In our continuing work focused on providing weather sensitive business solutions, IBM's Deep Thunder service provides operational forecasts twice daily for areas of southeastern New York State and northern New Jersey. With an operational history that spans more than a decade, producing one- to three- day model-based forecasts at one to two kilometer resolution, the overall model configuration has evolved and improved over time to reflect improvements in NWP model capability as well as computational efficiency. Over the past several years, the system has focused on producing 84-hour predictions updated every 12 hours. The NWP component is derived from a configuration of the WRF-ARW (version 3.1.1) community model. It operates in a nested configuration, with the highest resolution at two km, utilizing 42 vertical levels. The configuration also includes parameterization and selection of physics options appropriate for the range of geography within the domain from highly urbanized to rural. This includes WSM-6 microphysics (explicit ice, snow and graupel), Yonsei University non-local-K scheme with explicit entrainment layer and parabolic K profile in the unstable mixed layer for the planetary boundary layer, NOAH land-surface modelling with soil temperature and moisture in four layers, fractional snow cover and frozen soil physics, Grell-Devenyi ensemble cumulus parameterization, and the 3-category urban canopy model with surface effects for roofs, walls, and streets.
Given the model length and frequency, the system produced six operational forecasts that covered the period prior to landfall and the impact in New York and New Jersey. The system exhibited proficient skill in forecasting regional as well as local scale impacts of Irene with significant lead time.. In particular, with the model run initialized at 12 UTC on 26 August 2012 and those produced afterwards forecasted Irene to weaken and make landfall as a tropical storm.
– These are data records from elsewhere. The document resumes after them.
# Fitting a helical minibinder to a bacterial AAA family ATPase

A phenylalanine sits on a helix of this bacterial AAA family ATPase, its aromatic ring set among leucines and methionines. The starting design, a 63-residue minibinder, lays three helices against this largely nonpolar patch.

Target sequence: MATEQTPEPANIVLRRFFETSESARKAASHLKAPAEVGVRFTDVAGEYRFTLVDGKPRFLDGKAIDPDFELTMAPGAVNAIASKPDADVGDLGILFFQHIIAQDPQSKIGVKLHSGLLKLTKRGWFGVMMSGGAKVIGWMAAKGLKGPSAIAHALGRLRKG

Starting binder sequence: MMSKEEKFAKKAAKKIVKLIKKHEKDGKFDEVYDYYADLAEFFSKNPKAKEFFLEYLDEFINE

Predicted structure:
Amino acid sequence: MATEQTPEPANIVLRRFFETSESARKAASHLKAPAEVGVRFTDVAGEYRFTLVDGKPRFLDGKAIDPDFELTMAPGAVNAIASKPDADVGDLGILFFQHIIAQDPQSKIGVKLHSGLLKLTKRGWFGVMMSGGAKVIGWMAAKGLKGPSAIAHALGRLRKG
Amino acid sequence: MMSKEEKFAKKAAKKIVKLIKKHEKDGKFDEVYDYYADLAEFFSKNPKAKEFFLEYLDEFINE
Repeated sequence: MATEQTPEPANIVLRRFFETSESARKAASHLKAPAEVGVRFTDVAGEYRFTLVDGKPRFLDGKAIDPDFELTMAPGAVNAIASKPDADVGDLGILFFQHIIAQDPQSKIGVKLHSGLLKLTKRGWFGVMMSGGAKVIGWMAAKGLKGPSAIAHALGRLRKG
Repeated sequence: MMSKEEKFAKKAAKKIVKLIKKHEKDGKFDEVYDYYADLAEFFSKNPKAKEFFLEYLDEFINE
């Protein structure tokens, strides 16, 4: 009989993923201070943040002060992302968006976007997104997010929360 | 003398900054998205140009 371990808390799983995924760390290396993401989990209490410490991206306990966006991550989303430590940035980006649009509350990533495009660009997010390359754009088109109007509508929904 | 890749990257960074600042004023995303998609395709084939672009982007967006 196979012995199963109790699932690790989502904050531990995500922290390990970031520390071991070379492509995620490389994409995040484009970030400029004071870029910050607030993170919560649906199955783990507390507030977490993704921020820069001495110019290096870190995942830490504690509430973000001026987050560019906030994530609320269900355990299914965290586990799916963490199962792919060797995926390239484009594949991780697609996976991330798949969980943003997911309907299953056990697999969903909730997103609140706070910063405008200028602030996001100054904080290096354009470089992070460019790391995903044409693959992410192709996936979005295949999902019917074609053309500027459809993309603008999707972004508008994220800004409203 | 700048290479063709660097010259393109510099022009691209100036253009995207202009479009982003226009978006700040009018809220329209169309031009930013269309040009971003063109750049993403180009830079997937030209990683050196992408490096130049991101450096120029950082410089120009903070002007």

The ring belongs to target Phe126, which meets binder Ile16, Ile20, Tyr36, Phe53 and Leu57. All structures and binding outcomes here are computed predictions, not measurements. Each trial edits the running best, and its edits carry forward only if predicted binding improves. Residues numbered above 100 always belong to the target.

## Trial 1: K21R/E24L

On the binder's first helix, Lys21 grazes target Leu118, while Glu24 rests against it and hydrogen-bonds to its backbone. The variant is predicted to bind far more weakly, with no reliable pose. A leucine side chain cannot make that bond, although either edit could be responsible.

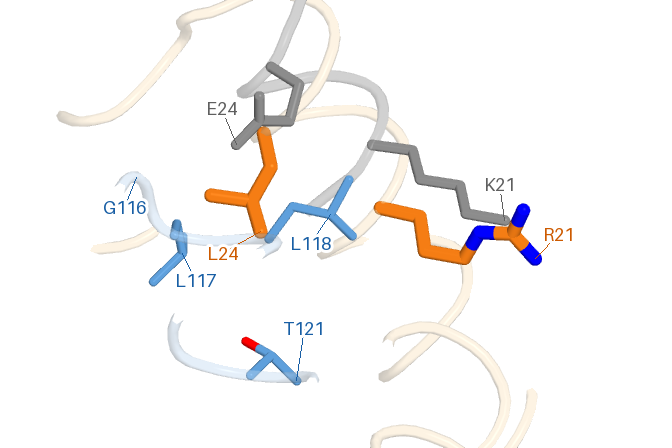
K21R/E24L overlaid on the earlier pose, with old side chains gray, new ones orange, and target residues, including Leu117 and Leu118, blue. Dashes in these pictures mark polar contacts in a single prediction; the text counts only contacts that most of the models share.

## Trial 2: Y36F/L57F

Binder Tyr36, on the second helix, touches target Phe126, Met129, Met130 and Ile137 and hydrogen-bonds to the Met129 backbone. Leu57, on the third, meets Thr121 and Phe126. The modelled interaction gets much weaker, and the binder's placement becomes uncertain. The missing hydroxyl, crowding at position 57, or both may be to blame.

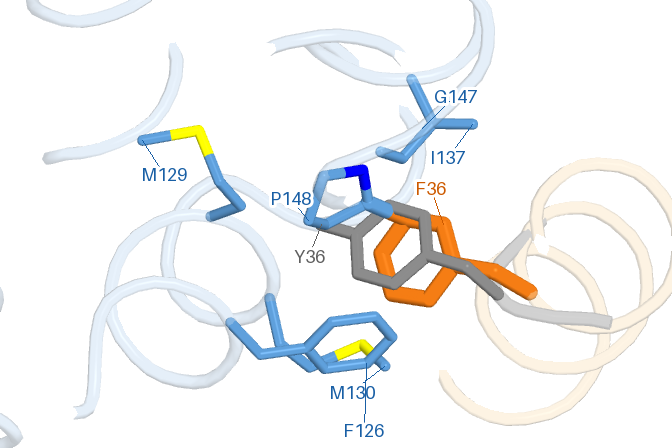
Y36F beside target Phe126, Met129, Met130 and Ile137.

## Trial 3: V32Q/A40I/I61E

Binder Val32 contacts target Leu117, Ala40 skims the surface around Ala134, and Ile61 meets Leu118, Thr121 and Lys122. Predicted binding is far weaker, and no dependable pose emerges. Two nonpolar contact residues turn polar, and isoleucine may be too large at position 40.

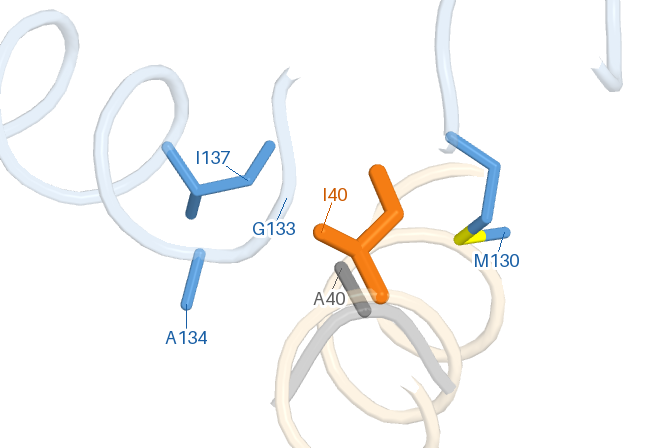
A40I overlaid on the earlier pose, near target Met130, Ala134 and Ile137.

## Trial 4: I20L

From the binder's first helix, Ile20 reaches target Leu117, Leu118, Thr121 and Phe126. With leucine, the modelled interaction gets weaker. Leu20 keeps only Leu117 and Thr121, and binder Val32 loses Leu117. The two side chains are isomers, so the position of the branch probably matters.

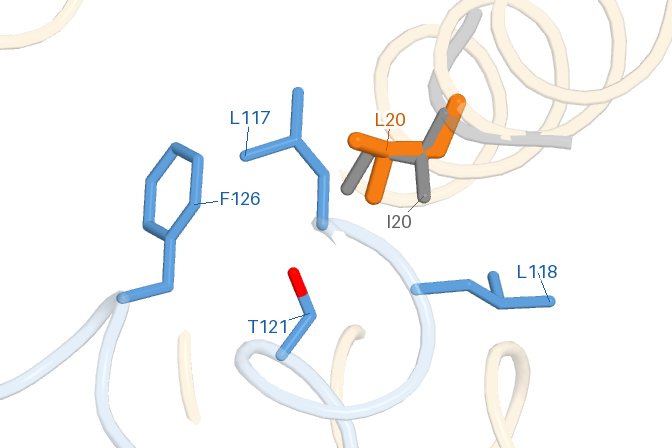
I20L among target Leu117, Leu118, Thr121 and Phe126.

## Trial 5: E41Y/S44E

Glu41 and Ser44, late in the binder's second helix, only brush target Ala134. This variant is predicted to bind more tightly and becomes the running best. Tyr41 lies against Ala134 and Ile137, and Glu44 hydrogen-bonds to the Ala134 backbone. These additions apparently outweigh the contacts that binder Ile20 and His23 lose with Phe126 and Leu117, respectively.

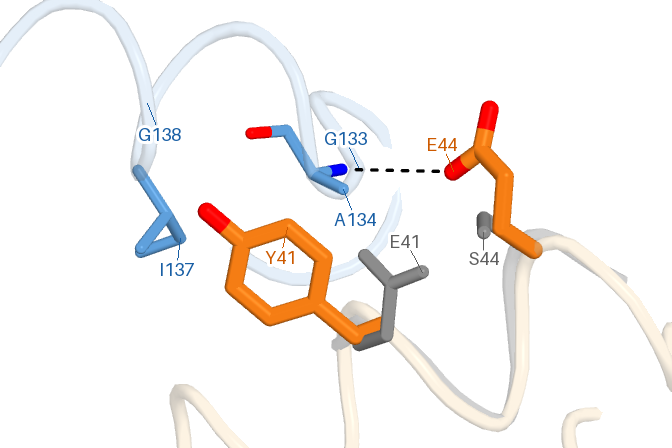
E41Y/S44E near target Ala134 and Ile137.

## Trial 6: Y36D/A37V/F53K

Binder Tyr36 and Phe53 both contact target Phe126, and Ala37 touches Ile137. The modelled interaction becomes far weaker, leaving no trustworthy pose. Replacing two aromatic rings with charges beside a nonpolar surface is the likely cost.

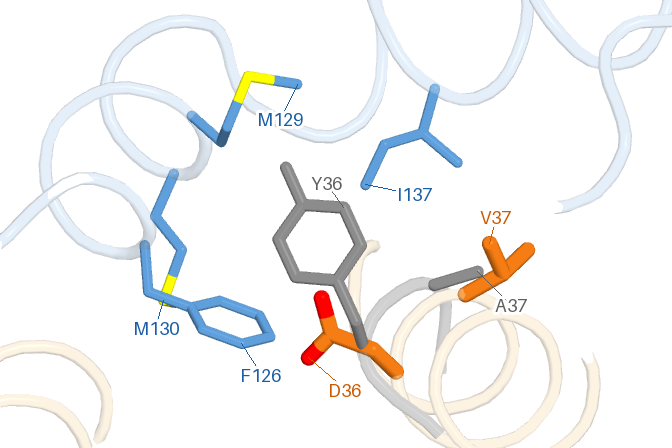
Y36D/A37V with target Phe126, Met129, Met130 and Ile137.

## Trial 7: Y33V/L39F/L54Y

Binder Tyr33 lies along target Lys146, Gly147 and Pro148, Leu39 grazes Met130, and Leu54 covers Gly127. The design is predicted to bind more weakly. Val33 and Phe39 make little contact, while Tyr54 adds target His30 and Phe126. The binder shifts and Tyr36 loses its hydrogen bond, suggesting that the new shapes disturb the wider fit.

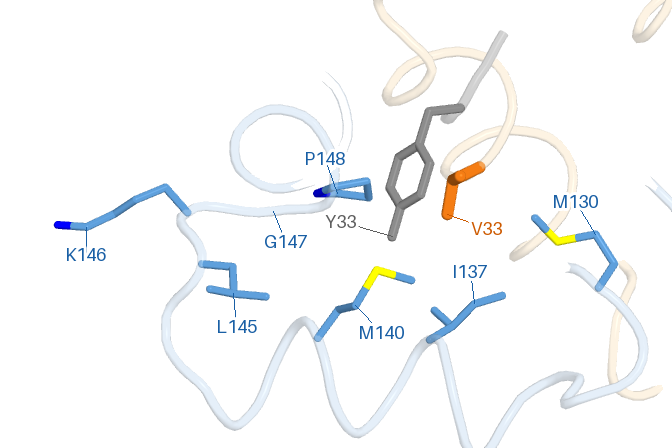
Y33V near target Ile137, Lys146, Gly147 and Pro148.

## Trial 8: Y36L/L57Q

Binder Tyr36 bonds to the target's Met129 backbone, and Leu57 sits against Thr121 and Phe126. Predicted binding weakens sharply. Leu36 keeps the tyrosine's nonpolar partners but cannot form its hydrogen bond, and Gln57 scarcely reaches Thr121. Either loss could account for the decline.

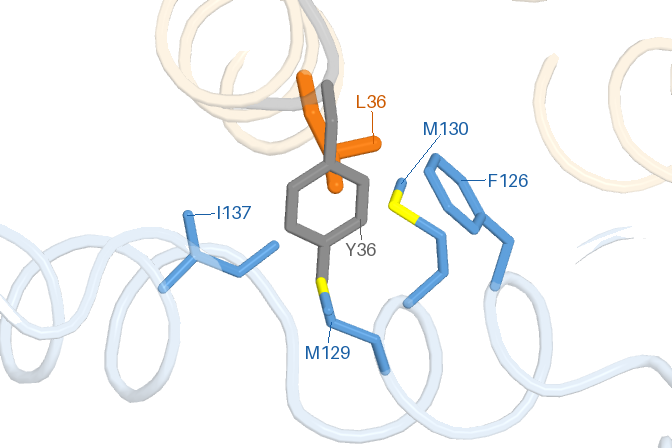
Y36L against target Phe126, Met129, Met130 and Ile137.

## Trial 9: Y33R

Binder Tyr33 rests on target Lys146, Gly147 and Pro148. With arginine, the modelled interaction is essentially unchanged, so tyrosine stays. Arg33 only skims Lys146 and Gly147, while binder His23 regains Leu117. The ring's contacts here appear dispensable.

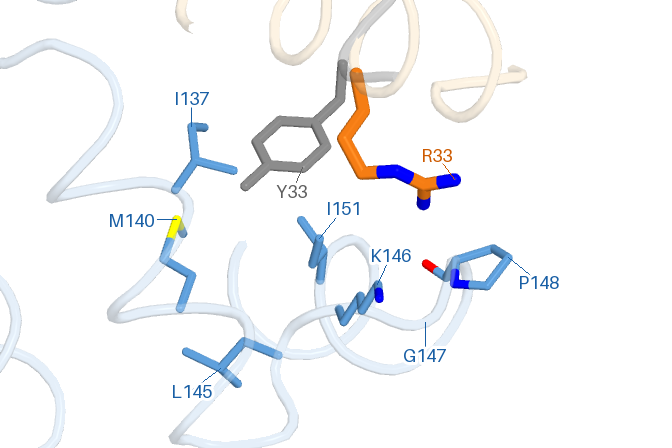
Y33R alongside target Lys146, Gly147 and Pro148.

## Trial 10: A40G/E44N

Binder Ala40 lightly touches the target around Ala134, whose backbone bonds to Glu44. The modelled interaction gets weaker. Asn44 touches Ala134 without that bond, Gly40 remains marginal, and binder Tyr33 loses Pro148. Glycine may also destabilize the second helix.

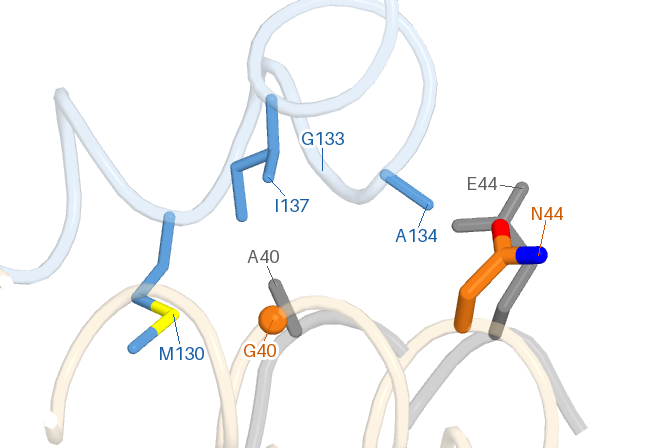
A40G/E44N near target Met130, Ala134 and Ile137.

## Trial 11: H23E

In order to evaluate the quality of the forecasts produced by Deep Thunder at a storm-scale and its potential skill, we compare the model results with observational data and other available forecasts as well as the operational availability of specific forecast products. Such performance is examined by considering forecast timing, locality, and intensity of the storms impacts as well as through the utilization of traditional and spatial verification methodologies.